Hayden acknowledged that the blending of material can be difficult to prevent. However, he said, Clinton shouldn't have used a private email server that didn't have government security protections. Hayden, who was named by then-President Bill Clinton to head the NSA, is an adviser to Republican presidential candidate Jeb Bush.

The Clinton campaign points out that the 2011 email, made public as part of a Republican-led House committee's investigation into an attack on the U.S. mission at Benghazi, was labeled sensitive but unclassified. The inspector general, however, has concluded that some of the details were classified and shouldn't have been included. An attorney for Abedin, Karen Dunn of Boies, Schiller & Flexner in Washington, declined to comment.

One of the U.S. officials said information in the email came from secret imagery and should still be classified. Because the email was released by the State Department by mistake it is now effectively declassified, the official said.

The email illustrates the challenges that investigators now must sort through in determining what was classified, when it was sent, how was the data complied and who sent it.

Mark Toner, a State Department spokesman, told reporters on Aug. 12 that it's not always "black and white" on what should be classified and what shouldn't.

Clinton and her aides have said material in her emails wasn't marked as being classified at the time it was sent and received through her server. Law enforcement officials are examining emails that contained material known to be classified when sent.

Clinton used the private email system set up in her Chappaqua, N.Y., home while she was secretary of state from 2009 until February 2013. The emails sent and received by her and top aides that used the system were stored on a server. The FBI took possession of the server on Aug. 12 as part of its inquiry.

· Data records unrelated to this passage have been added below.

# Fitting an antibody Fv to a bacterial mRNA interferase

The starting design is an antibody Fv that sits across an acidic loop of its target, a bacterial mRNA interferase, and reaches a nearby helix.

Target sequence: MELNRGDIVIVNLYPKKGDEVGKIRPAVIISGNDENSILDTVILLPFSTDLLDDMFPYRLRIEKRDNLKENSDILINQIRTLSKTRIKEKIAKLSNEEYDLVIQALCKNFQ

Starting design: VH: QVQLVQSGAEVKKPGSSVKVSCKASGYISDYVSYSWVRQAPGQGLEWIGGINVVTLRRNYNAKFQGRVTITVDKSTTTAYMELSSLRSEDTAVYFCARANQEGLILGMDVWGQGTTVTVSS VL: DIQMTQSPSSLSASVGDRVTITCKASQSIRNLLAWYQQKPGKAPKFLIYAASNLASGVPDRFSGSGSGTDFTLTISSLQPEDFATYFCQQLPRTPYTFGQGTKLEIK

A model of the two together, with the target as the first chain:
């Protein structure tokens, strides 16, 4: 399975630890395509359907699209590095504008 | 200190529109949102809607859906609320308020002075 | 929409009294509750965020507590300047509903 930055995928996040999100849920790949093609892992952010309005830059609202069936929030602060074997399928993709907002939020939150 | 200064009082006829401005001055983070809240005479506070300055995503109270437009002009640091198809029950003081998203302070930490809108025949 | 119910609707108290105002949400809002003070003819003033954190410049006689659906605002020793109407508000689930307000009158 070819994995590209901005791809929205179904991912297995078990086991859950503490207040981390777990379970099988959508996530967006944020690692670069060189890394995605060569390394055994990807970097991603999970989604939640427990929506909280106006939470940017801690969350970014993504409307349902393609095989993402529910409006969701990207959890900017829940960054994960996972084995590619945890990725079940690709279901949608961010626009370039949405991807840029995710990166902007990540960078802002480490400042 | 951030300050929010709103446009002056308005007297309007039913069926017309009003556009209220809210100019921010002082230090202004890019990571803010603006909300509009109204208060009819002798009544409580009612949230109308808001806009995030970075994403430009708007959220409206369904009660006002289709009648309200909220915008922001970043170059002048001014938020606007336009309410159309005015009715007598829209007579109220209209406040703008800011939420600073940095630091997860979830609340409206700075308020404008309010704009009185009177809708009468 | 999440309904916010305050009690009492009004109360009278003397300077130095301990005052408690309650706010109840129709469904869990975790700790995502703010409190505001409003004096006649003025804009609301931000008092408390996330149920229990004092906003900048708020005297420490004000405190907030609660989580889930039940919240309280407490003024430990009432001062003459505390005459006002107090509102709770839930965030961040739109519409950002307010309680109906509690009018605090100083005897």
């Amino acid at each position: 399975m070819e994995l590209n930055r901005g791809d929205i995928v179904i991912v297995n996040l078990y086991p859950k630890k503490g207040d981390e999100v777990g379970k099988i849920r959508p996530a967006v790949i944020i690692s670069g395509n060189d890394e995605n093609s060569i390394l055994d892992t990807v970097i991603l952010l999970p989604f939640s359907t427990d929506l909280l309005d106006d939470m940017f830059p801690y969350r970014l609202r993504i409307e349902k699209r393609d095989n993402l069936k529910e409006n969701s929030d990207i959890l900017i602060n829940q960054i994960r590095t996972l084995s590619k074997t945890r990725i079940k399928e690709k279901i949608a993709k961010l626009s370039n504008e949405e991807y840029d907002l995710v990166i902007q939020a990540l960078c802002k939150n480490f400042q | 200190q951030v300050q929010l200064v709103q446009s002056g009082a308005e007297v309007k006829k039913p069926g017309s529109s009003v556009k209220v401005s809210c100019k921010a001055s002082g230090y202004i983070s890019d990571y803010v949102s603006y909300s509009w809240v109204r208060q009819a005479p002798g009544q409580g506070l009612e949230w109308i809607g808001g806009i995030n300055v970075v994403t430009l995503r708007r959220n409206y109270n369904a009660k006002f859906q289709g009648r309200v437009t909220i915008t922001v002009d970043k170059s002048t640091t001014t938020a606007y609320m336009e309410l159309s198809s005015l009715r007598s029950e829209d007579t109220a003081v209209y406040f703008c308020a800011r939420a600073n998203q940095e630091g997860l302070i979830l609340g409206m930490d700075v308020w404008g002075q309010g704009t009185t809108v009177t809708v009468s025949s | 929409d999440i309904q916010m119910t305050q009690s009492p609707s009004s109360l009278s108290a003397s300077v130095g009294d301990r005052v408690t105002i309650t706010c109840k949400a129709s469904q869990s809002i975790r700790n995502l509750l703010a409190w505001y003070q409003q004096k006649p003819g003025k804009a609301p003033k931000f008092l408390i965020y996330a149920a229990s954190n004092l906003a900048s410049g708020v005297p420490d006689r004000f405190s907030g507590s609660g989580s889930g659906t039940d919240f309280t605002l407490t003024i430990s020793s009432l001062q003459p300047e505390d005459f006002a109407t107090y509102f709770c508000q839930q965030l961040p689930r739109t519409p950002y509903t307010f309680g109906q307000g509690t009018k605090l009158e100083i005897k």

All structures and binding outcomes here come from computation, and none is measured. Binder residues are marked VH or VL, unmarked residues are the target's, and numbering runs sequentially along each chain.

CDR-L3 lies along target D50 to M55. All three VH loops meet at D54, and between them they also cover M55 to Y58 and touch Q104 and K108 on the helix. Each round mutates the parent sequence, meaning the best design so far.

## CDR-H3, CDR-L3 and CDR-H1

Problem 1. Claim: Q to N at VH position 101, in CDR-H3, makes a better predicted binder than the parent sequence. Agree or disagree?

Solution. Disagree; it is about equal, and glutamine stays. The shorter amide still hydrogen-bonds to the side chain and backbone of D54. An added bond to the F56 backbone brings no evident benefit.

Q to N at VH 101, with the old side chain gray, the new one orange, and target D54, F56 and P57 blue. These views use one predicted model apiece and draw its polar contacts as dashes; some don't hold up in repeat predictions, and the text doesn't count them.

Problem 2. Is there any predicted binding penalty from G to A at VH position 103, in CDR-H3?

Clinton's server could have been vulnerable after a Romanian hacker accessed the personal email of Clinton adviser Sidney Blumenthal in March 2013, according to one of the officials familiar with the case. Blumenthal frequently emailed Clinton, and although the hack could have exposed the domain name of her server and her IP address, the State Department never conducted a security survey of her server, the official said.

Clinton said she turned over paper copies of 30,490 emails relating to government business from her tenure. Government screeners have flagged 305 of those documents for further review by U.S. intelligence agencies to see if they contained classified material.

There are several scenarios in which known classified material could have been improperly transferred, according to Hayden and one of the U.S. officials who asked for anonymity.

The most egregious way would be to knowingly strip classification markings from documents or other data, a move that would clearly be a criminal act.

A potentially more probable scenario is that those sending emails blended data from multiple sources that ultimately included or referenced some classified content.

"What you're probably talking about is someone typing a message based on multiple sources in their head," Hayden said.

Moving a message from a classified system to an unclassified one, known within intelligence circles as going from the high side to the low side, requires two officials to certify that it contains no classified material, said the official.

The first is the sender; the second is an information management officer. It's possible two people missed the classification markings, the official said.

Clinton faced a barrage of questions during a news conference on Aug. 18 in the Las Vegas area about the matter. When pressed about whether she wiped the server clean, Clinton replied, "What, like with a cloth or something?" She added, "I don't know how it works digitally at all."

Jennifer Palmieri, Clinton's communications director, said in an interview that Clinton "didn't really think it through" when setting up the server for convenience. Given the chance for a do-over, she would do it differently, Palmieri said.